COLUMNISTS

SeaWorld’s new whale calf earns dubious distinction

John M. Crisp
Columnist

Last month, SeaWorld’s chief zoological officer, Chris Dold, said that the impending birth of a killer whale calf at the franchise’s San Antonio marine mammal park would probably be “bittersweet.”

For Dold, the “sweet” part is the successful 18-month gestation of a new killer whale, whose awesome birth was celebrated on Apr. 19.

The “bitter” part is that this as-yet-unnamed calf is the last killer whale that will be produced by SeaWorld’s captive breeding program.

I might reverse this version of “bittersweet” and suggest that the “sweet” part is SeaWorld’s abandonment of its breeding program, which for many years produced killer whales for display and performance at its several marine mammal theme parks.

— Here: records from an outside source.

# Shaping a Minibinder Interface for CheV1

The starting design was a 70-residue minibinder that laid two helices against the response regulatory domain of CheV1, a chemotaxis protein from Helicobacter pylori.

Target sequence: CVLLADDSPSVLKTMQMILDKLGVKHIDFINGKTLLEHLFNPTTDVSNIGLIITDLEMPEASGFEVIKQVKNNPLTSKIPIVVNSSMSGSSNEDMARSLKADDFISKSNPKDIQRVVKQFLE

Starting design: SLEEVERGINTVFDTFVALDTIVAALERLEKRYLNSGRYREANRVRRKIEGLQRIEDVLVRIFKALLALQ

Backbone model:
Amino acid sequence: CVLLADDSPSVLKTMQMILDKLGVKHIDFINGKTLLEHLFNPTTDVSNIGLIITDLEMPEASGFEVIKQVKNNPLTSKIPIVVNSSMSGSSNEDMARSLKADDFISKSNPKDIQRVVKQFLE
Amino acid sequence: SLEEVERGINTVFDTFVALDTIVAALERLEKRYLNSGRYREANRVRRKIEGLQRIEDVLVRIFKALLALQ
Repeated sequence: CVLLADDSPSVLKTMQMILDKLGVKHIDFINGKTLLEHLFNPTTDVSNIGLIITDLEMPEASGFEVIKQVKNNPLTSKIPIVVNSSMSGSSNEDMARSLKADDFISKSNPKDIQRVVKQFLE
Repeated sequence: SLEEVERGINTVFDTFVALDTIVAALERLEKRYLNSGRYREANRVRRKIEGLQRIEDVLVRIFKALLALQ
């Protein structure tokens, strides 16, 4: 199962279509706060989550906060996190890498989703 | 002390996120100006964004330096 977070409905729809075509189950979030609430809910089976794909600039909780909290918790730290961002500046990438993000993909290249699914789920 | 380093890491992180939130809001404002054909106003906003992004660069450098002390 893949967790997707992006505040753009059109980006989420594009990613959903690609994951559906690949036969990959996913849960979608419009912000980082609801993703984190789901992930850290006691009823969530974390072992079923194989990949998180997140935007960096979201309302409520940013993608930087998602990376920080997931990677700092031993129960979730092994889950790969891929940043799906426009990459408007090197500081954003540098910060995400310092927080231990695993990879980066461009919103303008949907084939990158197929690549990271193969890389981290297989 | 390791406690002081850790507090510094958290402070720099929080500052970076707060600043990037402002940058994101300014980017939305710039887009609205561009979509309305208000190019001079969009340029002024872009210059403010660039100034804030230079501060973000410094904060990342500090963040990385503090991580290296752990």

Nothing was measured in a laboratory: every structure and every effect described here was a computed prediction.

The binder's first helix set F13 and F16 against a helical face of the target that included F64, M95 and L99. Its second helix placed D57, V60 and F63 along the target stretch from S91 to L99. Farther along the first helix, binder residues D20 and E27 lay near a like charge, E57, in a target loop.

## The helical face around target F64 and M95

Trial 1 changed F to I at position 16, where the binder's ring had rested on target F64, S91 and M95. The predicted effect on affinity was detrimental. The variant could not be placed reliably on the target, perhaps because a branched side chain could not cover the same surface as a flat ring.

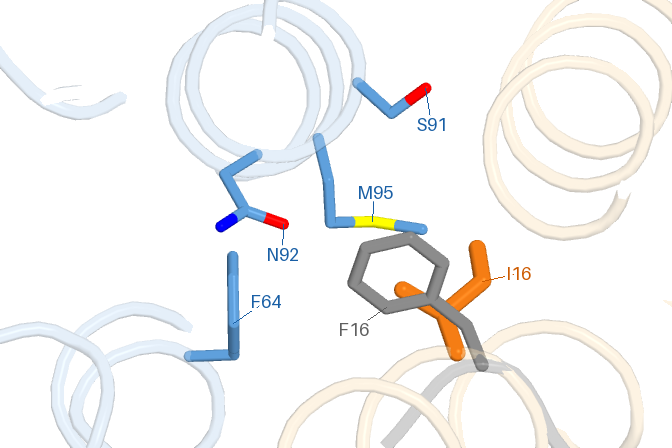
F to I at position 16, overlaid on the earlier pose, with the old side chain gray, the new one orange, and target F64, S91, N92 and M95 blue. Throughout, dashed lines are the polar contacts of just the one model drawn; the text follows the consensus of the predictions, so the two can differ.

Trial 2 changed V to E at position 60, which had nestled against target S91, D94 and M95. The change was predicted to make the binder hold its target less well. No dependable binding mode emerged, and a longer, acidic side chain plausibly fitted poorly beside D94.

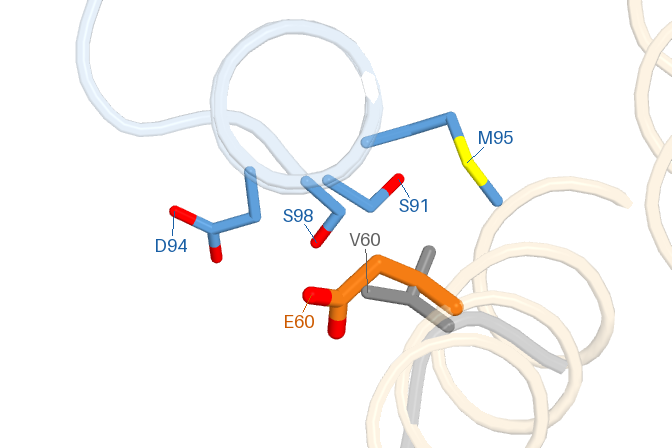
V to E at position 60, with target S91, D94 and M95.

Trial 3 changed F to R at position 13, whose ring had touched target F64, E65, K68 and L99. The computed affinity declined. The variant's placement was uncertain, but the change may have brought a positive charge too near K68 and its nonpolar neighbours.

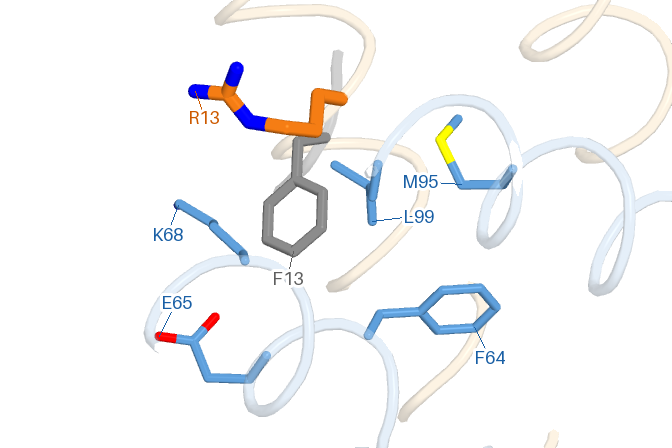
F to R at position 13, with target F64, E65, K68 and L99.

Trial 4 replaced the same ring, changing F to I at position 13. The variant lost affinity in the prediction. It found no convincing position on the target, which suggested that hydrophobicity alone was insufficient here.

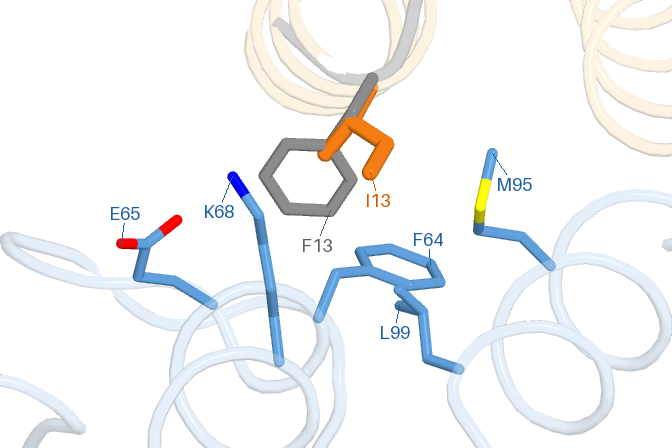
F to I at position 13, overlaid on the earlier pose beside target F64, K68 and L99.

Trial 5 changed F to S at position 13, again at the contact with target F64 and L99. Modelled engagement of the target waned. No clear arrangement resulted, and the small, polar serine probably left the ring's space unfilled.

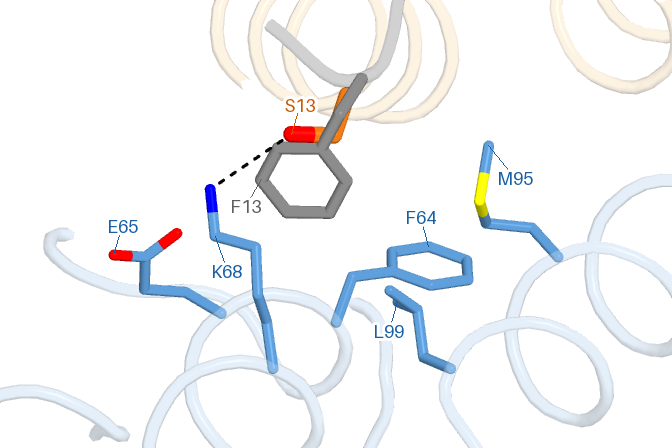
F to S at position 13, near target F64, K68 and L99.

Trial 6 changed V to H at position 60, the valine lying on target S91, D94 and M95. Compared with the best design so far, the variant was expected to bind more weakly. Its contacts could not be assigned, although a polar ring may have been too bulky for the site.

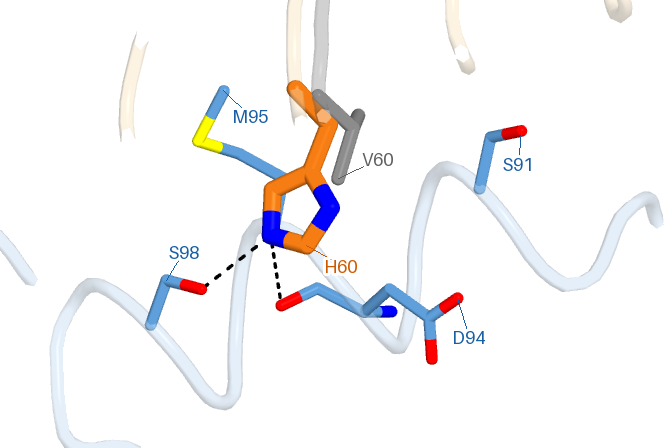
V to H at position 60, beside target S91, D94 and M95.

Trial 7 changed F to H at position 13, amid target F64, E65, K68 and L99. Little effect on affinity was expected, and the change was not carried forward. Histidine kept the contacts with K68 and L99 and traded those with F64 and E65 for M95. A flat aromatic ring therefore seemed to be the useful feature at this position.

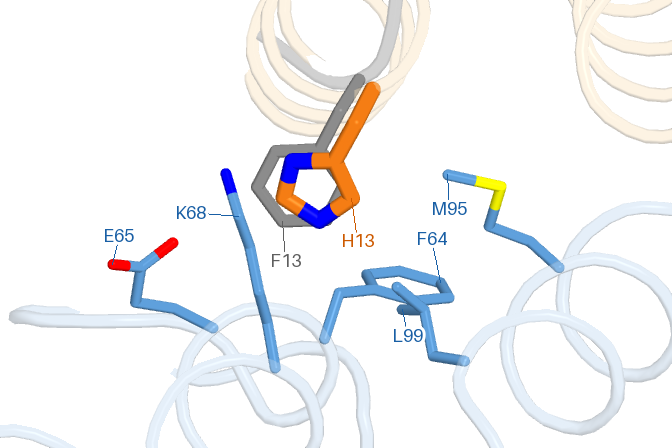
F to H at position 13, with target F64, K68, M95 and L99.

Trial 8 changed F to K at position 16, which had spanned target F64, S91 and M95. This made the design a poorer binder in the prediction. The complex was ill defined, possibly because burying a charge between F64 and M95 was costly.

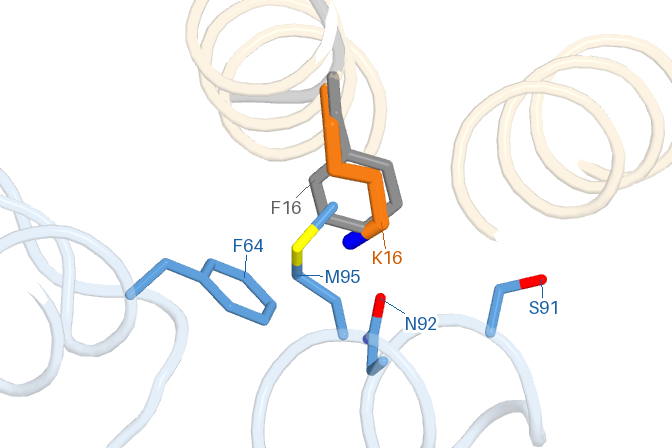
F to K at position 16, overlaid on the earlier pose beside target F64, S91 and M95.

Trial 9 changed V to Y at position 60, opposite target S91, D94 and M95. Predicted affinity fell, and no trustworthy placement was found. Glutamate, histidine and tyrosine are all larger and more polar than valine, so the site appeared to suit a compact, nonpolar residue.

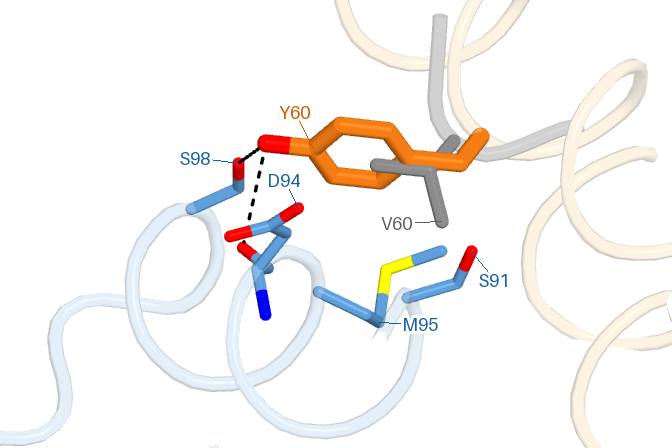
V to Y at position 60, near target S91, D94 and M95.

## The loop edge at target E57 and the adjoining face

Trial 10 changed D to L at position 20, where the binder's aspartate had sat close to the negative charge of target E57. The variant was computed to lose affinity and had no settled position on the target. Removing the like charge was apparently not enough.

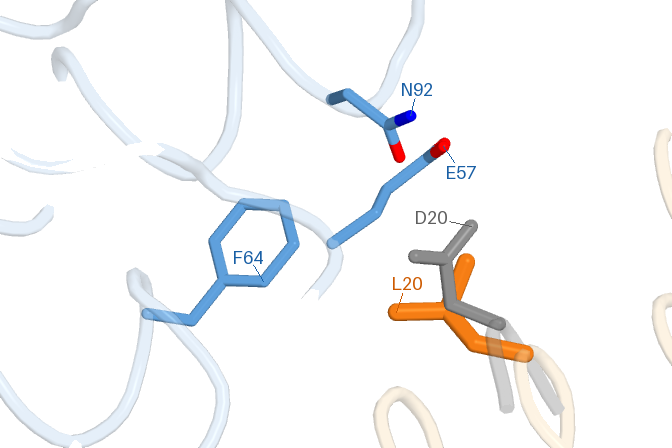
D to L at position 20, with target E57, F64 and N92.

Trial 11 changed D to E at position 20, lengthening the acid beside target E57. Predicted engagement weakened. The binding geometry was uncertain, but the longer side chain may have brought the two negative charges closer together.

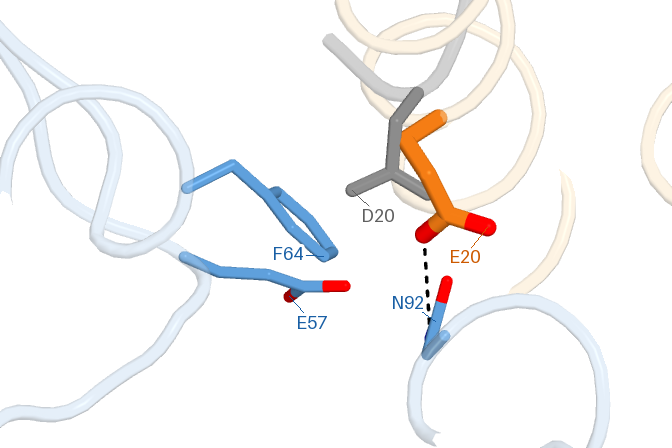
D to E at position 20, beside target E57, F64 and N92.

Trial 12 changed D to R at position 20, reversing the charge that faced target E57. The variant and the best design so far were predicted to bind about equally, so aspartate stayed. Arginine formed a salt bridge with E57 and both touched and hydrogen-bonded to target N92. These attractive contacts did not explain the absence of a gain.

After a number of injuries to SeaWorld trainers and several deaths, after the 2013 documentary “Blackfish” exposed the unnatural and unhealthy lives of killer whales in confinement and after sponsors, entertainers and patrons began to boycott SeaWorld, it began to phase out its killer whale performances and in 2016 discontinued its captive breeding program.

But here’s the “bitter” part: if the calf survives, it will face several decades in unnatural conditions thoroughly at odds with its innate instincts and characteristics.

Being the last one is a dubious honor, like being the last prisoner executed before the death penalty is abolished.

I don’t mean to overdramatize the circumstances of this newborn calf. And I do not gainsay the motives and sensibilities of people like Dold and other SeaWorld employees and trainers, whose appreciation and affection for these magnificent beasts are obvious.

Clearly, this calf will receive the best of care and protection. It will have plenty to eat and will enjoy the services of highly skilled veterinarians. It will never accidentally beach itself or be struck by a ship’s propeller.

Perhaps this calf, which will never know what it means to swim a hundred miles a day or hunt fresh fish, will consider life in the equivalent, for a human, of a bathtub to be the most natural, satisfying existence possible.

After all, the poet William Wordsworth, celebrating the confining limits of the sonnet, writes: “Nuns fret not at their Convent’s narrow room/And Hermits are contented with their Cells.”

But not many poets are satisfied with writing only sonnets. And despite the best efforts of SeaWorld’s trainers and caretakers, this newborn killer whale will never experience anything close to the life for which millennia of evolution have prepared it.

For example, in the wild, killer whales are highly social animals organized in matrilineal pods of related individuals. Chief zoological officer Dold says that SeaWorld has no “current plans” to separate its mother, Takara, from her calf. But Takara has four other offspring: two remain in San Antonio, one has been moved to SeaWorld Orlando and the other is in Spain.

And at 25 years of age, Takara won’t live forever. In fact, marine mammals are not known for their longevity in confinement, and they often succumb prematurely to a host of exotic, possibly confinement-related maladies. Here are examples from the Marine Mammal Inventory Report: toxemia, hemorrhagic pneumonia, kidney failure, peritonitis, eosinophilic enteritis and so on. Oddly, some even drown.

But, at best, this calf is unlikely to experience anything close to a highly organized, stable wild pod that can include related individuals from four generations. Pardon my anthropomorphizing, but this calf will not have nieces, nephews, aunts, uncles or cousins.

Nor will it have calves of its own. In fact, if the calf survives a severely constrained life in captivity for several decades, he or she (the gender hasn’t been determined) could well be the last lonely resident of what’s left of SeaWorld.

I’m reluctant to anthropomorphize, to invest animals with human feelings. But apologists for marine mammal captivity often do this, imagining that the captive lives of magnificent seagoing creatures such as killer whales and dolphins are rich, cooperative, even enjoyable experiences that work to the mutual benefit of man and animal.

None of this is true, of course, but we use this idea to rationalize the subjection of these animals to unhealthy, unnatural and generally miserable lives.